Our first “Dense” layer will be next. This layer is “Dense” as the neural layers are all densely-connected. This layer has 128 tensors.


keras.layers.Dense(10, activation=tf.nn.softmax)

Our last layer is a 10-node softmax layer. This would be our output layer, where each index is a logistic probability.

All of our layers, as shown, are compiled together in a sequential model (keras.Sequential)

Model Parameters

Just before we get to training, we will need to compile our model. This is what it looks like:

model.compile(optimizer=tf.train.AdamOptimizer(), 
              loss='sparse_categorical_crossentropy',
              metrics=['accuracy'])

Here, we are defining a few things:

  • Loss function—This measures how accurate the model is during training. We want to minimize this function to “steer” the model in the right direction.
  • Optimizer—This is how the model is updated based on the data it sees and its loss function.
  • Metrics—Used to monitor the training and testing steps. The following example uses accuracy, the fraction of the images that are correctly classified.

Training

In our XOR implementation, training our model was the most difficult part to code. With Keras, all we have to do is define our training data, and number of epochs.

model.fit(train_images, train_labels, epochs=5)
#Try to determine what each output in the console display means.

It’s really that simple.

Evaluating our Model

Evaluating our model is the simple use of the model.evaluate command. This uses our remaining 10,000 data examples.
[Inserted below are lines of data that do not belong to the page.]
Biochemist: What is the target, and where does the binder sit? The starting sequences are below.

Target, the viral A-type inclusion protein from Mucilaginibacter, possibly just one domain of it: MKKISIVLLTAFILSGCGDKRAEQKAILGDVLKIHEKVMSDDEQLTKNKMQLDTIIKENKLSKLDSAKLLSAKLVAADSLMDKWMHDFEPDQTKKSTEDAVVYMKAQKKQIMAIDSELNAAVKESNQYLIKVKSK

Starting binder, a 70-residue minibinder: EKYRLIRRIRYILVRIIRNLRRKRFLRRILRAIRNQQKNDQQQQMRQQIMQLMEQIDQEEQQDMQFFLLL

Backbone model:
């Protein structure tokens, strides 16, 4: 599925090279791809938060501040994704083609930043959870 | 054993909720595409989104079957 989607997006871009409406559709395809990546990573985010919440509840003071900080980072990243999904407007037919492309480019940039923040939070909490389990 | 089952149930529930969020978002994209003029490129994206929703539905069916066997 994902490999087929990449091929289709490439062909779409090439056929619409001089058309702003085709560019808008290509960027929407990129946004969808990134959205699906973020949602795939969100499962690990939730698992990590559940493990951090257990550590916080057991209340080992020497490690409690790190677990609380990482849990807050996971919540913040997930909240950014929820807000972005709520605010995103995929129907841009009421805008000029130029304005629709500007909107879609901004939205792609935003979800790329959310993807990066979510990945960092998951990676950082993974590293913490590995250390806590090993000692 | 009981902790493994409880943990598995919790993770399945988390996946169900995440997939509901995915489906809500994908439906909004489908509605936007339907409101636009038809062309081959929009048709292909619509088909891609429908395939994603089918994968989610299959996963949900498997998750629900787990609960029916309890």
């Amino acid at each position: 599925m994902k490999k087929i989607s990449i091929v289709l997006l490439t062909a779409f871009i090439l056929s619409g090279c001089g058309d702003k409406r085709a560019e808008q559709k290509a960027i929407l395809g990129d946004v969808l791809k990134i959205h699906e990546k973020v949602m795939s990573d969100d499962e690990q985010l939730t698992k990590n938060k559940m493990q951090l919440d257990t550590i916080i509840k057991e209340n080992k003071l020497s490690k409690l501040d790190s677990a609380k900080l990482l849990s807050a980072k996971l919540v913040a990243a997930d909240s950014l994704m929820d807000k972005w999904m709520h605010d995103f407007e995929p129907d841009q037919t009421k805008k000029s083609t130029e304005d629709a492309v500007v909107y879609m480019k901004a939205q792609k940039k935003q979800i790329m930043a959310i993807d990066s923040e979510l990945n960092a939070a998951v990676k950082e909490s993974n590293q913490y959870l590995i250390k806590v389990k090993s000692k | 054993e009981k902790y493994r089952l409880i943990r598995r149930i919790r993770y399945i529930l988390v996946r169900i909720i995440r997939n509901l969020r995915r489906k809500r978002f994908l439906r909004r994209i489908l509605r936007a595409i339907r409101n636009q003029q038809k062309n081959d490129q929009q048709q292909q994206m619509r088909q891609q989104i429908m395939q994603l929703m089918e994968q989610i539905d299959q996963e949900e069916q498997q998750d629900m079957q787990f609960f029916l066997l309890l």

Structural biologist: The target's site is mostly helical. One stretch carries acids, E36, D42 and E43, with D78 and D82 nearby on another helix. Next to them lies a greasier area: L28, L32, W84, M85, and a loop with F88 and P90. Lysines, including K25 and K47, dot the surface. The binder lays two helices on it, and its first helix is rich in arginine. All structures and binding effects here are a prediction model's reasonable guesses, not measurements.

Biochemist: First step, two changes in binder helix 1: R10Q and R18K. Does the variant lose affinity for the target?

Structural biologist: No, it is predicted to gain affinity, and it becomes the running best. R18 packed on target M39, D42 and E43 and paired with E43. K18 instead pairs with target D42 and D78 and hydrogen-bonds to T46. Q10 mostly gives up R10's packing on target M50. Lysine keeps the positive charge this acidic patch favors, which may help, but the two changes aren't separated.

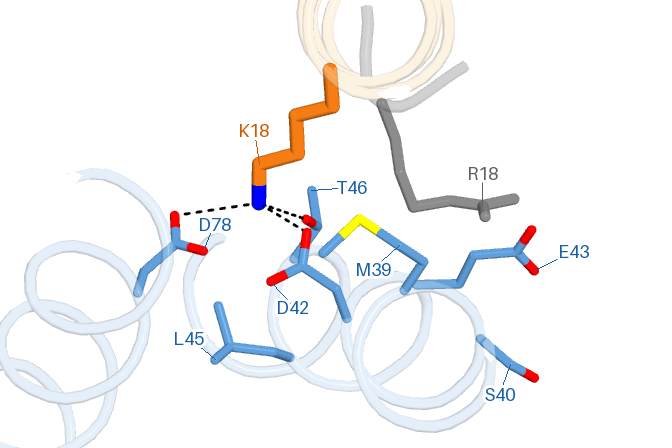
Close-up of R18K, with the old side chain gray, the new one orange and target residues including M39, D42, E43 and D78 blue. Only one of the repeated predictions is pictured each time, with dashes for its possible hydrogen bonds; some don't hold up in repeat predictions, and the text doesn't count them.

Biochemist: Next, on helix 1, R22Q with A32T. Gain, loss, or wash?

Our program has never seen any of this data, but will still evaluate it at around 85% accuracy.

test_loss, test_acc = model.evaluate(test_images, test_labels)
print('Test accuracy:', test_acc)

How do we know our model is slightly overfit?

Visualizing our Predictions

Check in our colab notebook for the week to see how we can visualize our model predictions.

Closing up shop

If you finish early, try to classify hand-written digits; think through each line for how the models differ.